What needs to be done:
Pick out each line with the word "hydrophobic" from the material that follows.

The records:
=-=-=

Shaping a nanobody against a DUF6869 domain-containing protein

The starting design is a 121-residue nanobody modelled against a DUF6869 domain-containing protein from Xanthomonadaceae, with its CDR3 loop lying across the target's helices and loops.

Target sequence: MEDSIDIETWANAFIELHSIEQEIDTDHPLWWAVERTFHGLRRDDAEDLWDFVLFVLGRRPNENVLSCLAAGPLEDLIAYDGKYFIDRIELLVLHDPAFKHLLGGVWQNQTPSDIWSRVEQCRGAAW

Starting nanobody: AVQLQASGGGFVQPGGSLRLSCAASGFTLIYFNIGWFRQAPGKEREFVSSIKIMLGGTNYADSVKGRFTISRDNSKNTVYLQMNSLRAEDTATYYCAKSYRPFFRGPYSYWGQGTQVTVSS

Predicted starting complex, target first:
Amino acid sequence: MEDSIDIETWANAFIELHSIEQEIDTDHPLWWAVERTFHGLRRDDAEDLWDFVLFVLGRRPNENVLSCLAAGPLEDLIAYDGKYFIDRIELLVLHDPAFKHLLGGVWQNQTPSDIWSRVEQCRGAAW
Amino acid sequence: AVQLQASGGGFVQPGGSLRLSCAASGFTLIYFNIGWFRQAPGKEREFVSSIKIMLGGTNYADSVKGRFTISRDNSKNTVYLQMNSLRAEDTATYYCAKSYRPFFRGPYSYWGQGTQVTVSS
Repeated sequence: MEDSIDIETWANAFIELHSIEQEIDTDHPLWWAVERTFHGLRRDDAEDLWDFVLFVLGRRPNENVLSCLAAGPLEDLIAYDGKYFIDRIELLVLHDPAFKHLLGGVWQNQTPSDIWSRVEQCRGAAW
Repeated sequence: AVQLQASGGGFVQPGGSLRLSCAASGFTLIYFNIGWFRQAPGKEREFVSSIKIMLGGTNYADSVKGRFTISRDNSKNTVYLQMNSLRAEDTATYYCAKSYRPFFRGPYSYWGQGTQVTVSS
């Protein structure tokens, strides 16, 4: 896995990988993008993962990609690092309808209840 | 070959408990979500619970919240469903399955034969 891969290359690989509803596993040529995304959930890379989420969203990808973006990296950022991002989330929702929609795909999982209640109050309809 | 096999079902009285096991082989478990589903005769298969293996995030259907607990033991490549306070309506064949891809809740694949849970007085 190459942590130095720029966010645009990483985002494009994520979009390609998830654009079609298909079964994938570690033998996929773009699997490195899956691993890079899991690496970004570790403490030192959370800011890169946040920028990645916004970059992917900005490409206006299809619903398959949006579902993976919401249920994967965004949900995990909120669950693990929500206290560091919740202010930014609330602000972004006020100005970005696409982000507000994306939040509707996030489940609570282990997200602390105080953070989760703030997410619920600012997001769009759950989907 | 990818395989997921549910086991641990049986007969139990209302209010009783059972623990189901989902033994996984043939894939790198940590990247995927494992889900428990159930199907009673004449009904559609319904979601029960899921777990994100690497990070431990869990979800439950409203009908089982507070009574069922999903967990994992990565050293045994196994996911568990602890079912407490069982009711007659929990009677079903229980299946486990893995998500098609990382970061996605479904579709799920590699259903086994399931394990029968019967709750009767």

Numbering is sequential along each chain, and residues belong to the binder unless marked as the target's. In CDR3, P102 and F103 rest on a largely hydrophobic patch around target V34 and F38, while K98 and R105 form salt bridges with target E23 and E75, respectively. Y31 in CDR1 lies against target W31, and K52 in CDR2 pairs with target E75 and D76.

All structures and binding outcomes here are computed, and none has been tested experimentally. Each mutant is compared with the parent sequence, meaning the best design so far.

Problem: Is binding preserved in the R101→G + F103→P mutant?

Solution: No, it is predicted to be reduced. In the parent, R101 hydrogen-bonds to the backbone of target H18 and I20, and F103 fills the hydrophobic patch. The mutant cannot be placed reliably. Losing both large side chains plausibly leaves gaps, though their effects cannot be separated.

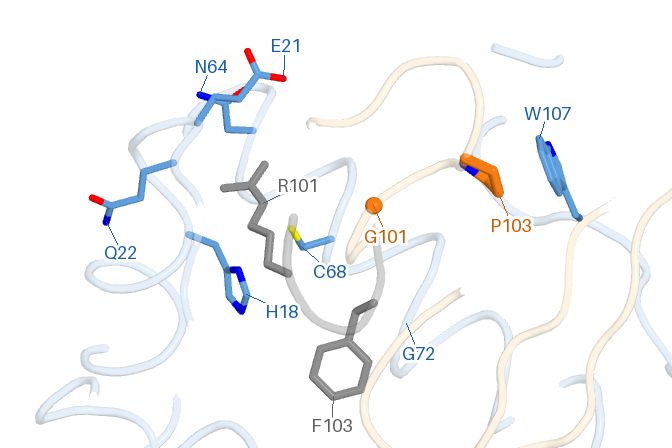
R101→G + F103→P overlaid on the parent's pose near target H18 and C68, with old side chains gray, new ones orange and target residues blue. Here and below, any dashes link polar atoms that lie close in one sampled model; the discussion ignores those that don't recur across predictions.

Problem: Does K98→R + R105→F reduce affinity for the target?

=-=-=

Output for this exercise:
Numbering is sequential along each chain, and residues belong to the binder unless marked as the target's. In CDR3, P102 and F103 rest on a largely hydrophobic patch around target V34 and F38, while K98 and R105 form salt bridges with target E23 and E75, respectively. Y31 in CDR1 lies against target W31, and K52 in CDR2 pairs with target E75 and D76.
Solution: No, it is predicted to be reduced. In the parent, R101 hydrogen-bonds to the backbone of target H18 and I20, and F103 fills the hydrophobic patch. The mutant cannot be placed reliably. Losing both large side chains plausibly leaves gaps, though their effects cannot be separated.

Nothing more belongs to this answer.